Откинувшись на кровать, он проговорил:
– Это было…
И затих.
– Что? Что это было?
Около минуты он собирался с мыслями:
– Весьма впечатляюще.
– Ну еще бы. – Ее губы все еще блестели. – Давай еще раз.
– Погоди пару минут.
– «Весьма впечатляюще», – повторила она. – Поставлю цитатой на обложку своей книги.
– Лучше вышей на одеяле, – посоветовал он.
Она двинула его кулаком в ребра.
– Ох!
– Так сколько еще ждать? – спросила она. – Я засеку время.
– Теперь я ранен, так что еще дольше.
– Помнишь, той ночью, в день, когда мы встретились, я сказала: «Потом скажу»?
– Помню. Ну и что?
– Увидев тех парней, играющих в баскетбол, я невероятно возбудилась. Вот о чем я хотела тебе сказать. Их кожа, то, как они потели, как двигались. Теперь, когда прохожу мимо, всегда останавливаюсь. Если я буду и дальше здесь жить, точно до ста лет доживу.
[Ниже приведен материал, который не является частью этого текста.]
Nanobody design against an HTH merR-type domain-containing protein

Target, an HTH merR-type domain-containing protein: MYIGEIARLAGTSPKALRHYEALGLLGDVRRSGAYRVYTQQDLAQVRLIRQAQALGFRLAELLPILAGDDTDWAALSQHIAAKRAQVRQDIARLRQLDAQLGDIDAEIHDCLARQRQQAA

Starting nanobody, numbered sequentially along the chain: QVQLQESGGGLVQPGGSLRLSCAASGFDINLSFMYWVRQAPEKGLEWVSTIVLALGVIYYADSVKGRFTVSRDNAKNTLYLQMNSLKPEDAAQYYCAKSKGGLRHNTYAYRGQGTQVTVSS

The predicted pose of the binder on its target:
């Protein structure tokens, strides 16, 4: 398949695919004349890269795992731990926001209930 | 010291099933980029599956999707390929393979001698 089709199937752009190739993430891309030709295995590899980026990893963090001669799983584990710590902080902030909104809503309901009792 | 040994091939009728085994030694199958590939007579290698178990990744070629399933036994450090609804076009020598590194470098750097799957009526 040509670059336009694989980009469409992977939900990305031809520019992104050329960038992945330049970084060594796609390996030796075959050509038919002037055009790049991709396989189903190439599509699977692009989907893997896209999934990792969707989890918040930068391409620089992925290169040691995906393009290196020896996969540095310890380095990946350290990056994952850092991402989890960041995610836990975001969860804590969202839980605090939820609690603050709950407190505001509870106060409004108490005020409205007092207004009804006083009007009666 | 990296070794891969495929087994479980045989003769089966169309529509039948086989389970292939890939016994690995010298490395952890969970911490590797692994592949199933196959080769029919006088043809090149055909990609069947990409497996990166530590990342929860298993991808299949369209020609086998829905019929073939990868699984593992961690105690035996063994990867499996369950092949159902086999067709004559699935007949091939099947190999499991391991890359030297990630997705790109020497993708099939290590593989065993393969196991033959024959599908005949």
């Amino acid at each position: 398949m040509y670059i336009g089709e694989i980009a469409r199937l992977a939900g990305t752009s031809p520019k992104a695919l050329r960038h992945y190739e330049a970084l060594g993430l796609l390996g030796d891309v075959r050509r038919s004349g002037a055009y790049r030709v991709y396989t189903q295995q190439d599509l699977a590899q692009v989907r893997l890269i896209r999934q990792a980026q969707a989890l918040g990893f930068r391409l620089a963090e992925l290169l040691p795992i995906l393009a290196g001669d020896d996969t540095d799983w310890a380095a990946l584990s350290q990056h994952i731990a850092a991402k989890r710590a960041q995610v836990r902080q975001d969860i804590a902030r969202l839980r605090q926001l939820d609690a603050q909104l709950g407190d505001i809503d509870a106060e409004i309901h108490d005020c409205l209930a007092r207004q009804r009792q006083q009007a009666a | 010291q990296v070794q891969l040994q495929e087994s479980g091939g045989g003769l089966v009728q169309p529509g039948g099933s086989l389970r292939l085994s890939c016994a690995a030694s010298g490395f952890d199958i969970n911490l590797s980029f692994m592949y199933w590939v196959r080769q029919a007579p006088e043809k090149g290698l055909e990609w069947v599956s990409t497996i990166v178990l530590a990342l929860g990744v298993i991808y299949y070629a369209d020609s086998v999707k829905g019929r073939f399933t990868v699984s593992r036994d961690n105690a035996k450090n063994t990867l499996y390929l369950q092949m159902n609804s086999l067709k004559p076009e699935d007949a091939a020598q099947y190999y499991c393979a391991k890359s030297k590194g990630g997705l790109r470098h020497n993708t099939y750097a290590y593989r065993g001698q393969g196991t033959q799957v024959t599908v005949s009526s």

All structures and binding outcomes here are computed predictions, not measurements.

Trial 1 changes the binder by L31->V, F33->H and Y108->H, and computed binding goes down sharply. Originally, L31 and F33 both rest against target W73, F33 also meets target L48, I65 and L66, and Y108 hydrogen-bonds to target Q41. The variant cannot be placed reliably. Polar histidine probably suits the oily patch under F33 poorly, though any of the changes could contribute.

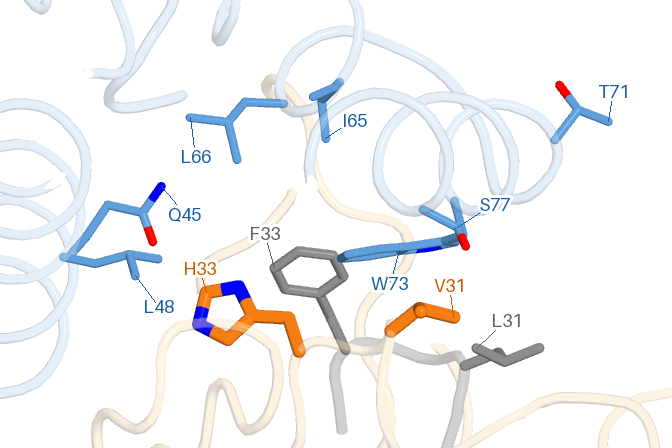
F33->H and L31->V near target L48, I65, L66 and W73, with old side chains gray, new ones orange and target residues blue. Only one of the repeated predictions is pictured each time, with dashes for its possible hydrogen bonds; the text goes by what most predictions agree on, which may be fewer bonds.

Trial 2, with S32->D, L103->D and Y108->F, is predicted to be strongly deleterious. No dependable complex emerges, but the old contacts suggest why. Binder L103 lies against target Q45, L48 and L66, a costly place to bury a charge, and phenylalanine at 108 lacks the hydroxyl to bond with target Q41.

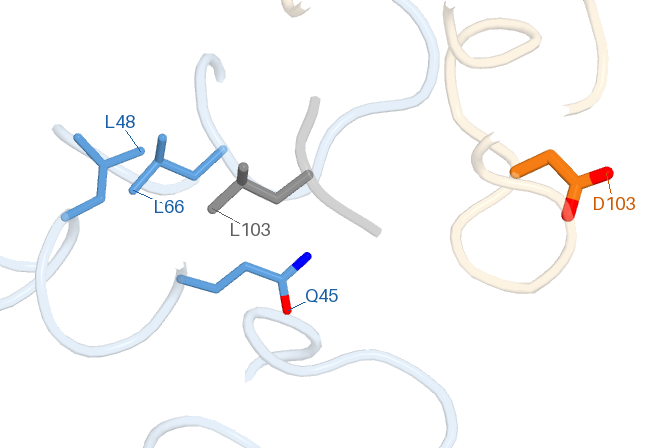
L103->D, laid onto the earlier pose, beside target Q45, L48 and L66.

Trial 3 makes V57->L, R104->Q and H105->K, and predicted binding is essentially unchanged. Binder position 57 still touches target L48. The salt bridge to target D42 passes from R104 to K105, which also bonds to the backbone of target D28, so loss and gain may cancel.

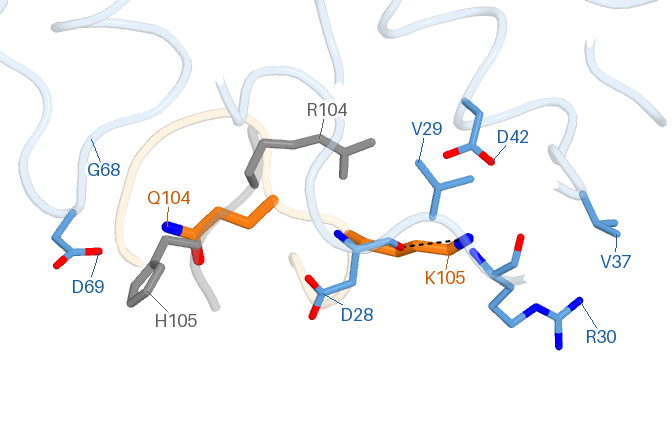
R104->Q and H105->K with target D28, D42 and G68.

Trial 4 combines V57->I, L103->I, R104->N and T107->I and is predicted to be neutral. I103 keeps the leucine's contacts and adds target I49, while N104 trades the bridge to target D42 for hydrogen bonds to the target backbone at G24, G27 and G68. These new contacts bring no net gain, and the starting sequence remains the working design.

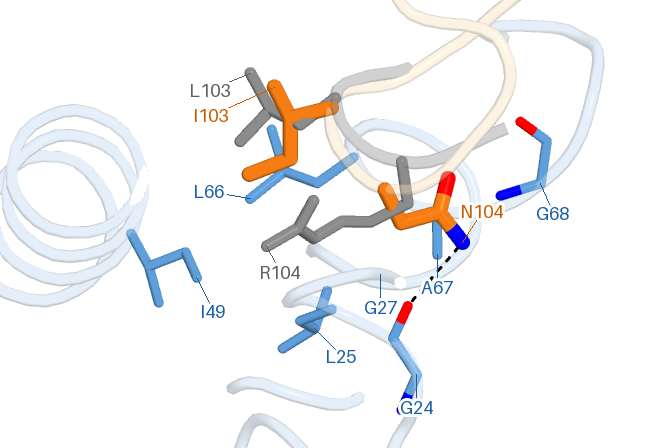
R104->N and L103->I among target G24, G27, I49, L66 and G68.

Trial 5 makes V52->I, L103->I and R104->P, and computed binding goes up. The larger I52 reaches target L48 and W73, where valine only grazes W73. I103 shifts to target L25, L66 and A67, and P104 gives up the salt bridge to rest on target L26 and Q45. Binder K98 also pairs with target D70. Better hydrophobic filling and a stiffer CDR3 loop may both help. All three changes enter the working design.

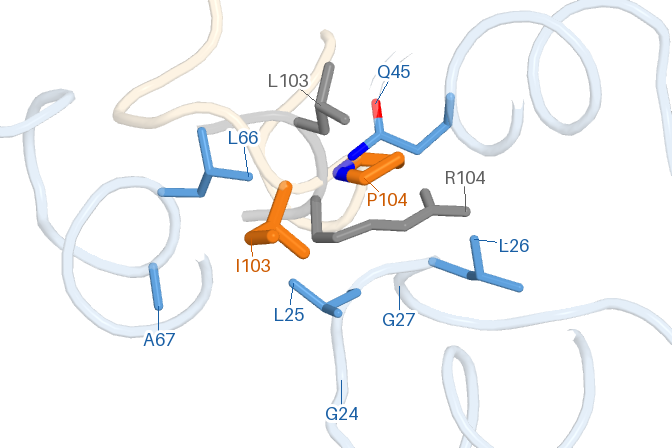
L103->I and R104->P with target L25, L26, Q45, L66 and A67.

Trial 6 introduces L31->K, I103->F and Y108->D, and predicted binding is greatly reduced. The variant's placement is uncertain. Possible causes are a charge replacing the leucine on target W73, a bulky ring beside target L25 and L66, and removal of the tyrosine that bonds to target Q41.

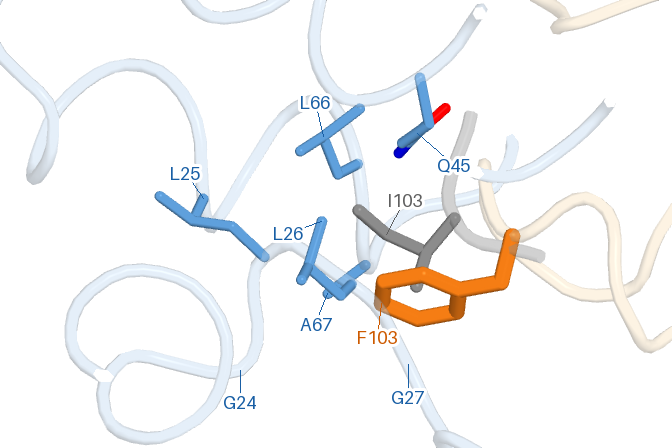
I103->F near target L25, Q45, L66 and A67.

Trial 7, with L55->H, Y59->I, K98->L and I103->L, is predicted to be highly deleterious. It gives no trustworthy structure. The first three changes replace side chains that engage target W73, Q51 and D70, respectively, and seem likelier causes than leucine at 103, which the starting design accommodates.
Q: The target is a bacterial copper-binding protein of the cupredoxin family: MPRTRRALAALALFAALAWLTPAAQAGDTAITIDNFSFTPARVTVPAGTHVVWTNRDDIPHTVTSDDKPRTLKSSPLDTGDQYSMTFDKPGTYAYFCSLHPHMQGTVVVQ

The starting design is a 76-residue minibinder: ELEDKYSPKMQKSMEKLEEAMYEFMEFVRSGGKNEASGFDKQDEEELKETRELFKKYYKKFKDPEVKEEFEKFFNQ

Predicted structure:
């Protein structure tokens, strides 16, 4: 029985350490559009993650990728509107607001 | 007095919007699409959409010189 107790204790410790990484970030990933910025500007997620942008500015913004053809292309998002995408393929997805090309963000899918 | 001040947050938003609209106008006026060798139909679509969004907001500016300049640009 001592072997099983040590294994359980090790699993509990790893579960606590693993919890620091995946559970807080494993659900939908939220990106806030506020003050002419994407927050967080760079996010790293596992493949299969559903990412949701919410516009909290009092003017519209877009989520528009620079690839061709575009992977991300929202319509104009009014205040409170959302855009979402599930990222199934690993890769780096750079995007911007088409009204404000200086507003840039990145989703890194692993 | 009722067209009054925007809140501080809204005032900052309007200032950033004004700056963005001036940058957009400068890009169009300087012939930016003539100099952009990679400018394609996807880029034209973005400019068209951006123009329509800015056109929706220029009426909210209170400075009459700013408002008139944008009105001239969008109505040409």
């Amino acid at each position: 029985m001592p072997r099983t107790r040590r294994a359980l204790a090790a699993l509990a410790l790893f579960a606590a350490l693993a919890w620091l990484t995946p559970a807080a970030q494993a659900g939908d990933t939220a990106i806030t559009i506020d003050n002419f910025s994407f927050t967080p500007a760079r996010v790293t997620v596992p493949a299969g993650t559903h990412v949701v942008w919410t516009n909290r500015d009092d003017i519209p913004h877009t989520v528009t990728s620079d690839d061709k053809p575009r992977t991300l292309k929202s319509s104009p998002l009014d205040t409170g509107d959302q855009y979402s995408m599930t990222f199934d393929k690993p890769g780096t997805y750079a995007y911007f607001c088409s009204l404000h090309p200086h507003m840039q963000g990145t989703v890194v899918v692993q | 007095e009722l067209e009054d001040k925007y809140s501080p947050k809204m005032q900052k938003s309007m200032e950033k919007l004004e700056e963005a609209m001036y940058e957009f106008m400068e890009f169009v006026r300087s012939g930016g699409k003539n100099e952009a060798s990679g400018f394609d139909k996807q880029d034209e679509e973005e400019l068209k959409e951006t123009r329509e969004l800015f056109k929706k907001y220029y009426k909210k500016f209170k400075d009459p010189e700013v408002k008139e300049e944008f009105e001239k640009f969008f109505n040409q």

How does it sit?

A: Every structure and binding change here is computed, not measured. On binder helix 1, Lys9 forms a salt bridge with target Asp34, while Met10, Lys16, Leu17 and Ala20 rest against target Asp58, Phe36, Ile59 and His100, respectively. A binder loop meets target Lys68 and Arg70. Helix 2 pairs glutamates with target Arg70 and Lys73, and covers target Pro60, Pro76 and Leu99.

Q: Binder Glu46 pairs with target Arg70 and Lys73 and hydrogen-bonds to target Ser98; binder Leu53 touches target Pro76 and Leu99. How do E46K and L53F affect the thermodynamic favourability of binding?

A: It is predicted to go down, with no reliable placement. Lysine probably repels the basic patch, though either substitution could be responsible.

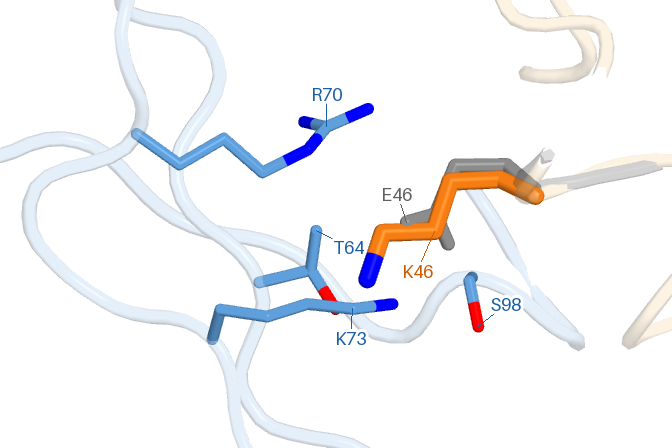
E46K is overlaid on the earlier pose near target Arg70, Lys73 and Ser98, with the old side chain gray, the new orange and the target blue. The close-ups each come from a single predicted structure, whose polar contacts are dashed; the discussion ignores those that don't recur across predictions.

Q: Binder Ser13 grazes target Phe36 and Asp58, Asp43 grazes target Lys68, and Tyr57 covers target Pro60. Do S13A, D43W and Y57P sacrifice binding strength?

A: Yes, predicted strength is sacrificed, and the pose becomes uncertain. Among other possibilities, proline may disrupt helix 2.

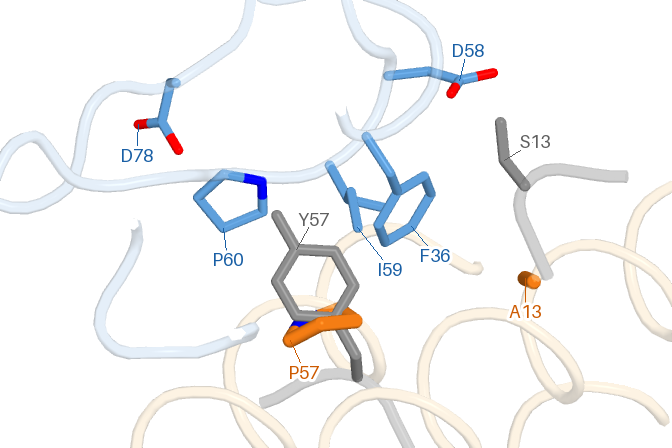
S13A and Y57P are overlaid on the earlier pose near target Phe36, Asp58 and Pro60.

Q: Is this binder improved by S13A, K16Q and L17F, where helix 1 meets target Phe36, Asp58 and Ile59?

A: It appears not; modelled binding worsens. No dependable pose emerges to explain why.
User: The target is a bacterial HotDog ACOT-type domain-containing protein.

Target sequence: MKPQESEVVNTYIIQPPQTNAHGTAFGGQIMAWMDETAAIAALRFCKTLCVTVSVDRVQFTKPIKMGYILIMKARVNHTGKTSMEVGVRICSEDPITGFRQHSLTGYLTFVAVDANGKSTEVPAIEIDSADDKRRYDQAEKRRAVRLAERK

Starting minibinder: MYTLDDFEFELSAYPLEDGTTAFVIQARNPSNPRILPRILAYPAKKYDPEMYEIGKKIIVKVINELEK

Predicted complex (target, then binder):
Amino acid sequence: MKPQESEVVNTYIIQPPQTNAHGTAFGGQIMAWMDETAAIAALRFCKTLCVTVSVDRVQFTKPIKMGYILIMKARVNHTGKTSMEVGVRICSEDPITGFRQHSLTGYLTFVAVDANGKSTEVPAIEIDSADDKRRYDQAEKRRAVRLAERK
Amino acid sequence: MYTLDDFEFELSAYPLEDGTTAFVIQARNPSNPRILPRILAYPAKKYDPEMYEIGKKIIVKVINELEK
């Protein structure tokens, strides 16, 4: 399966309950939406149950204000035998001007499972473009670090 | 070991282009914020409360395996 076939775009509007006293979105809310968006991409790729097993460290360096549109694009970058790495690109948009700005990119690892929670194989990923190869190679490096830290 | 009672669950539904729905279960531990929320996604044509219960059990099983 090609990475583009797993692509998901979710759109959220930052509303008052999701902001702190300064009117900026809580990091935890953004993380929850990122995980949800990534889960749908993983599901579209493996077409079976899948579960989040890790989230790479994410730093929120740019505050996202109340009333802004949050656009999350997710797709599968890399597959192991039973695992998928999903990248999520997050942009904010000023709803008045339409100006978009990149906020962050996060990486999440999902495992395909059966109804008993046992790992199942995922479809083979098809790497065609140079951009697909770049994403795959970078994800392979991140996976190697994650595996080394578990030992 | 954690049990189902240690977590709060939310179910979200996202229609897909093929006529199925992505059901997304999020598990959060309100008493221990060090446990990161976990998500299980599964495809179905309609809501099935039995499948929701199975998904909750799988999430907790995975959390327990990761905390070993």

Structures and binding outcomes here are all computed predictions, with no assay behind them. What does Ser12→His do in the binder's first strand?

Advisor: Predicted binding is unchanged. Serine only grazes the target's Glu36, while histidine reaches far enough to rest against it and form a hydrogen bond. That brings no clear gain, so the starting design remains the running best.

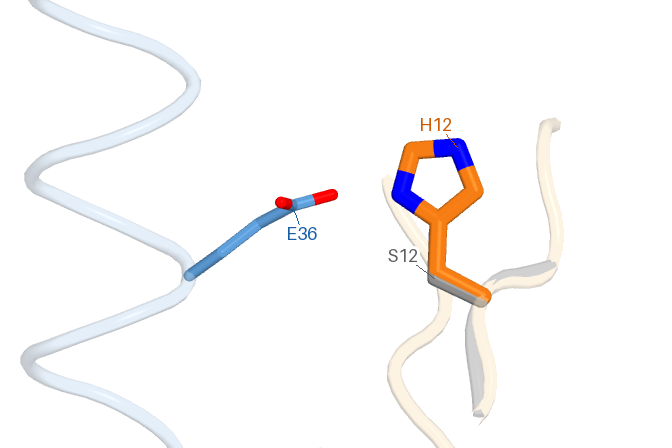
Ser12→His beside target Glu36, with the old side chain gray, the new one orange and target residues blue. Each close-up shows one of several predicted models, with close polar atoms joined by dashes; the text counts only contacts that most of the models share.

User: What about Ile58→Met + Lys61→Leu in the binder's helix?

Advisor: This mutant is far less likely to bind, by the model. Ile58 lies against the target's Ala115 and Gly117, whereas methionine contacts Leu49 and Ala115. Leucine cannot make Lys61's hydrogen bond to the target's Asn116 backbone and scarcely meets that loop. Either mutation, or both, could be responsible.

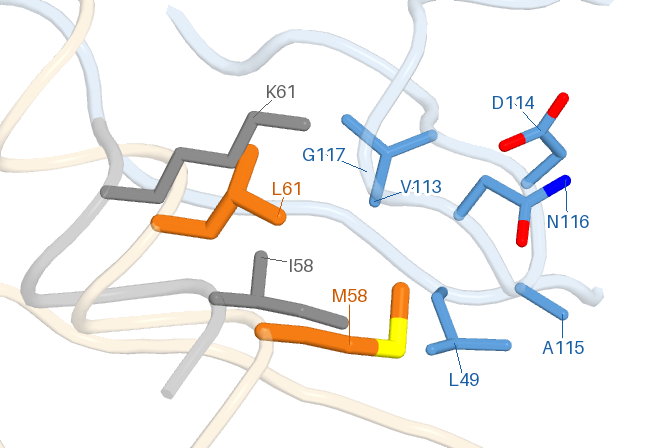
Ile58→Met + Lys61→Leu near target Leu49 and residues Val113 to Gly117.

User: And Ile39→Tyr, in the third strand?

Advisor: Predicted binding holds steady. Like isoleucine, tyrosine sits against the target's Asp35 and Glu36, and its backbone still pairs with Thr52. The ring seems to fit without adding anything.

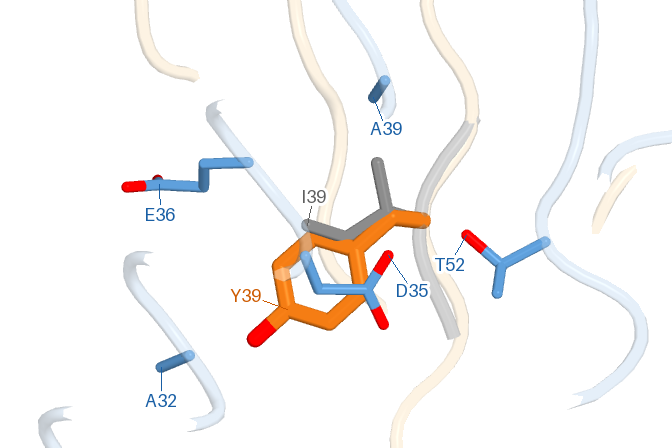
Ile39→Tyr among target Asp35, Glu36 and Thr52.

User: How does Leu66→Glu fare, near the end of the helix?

«Долбилка» прослужила Джорджу еще пару недель с хвостиком. Посреди утра в понедельник он перегонял ее с церковного праздника в Бронксе, и сцепление «Эконолайна» окончательно накрылось. Он покатился на нейтралке, начал отчаянно переключать передачи в попытках подключить коробку к двигателю. На шоссе I-95 свернуть было почти что некуда, но он сумел выжать из неповоротливого, тяжелогруженого фургона все, что мог, дотянув до травянистой насыпи у обочины, и беспомощно ползущий фургон остановился.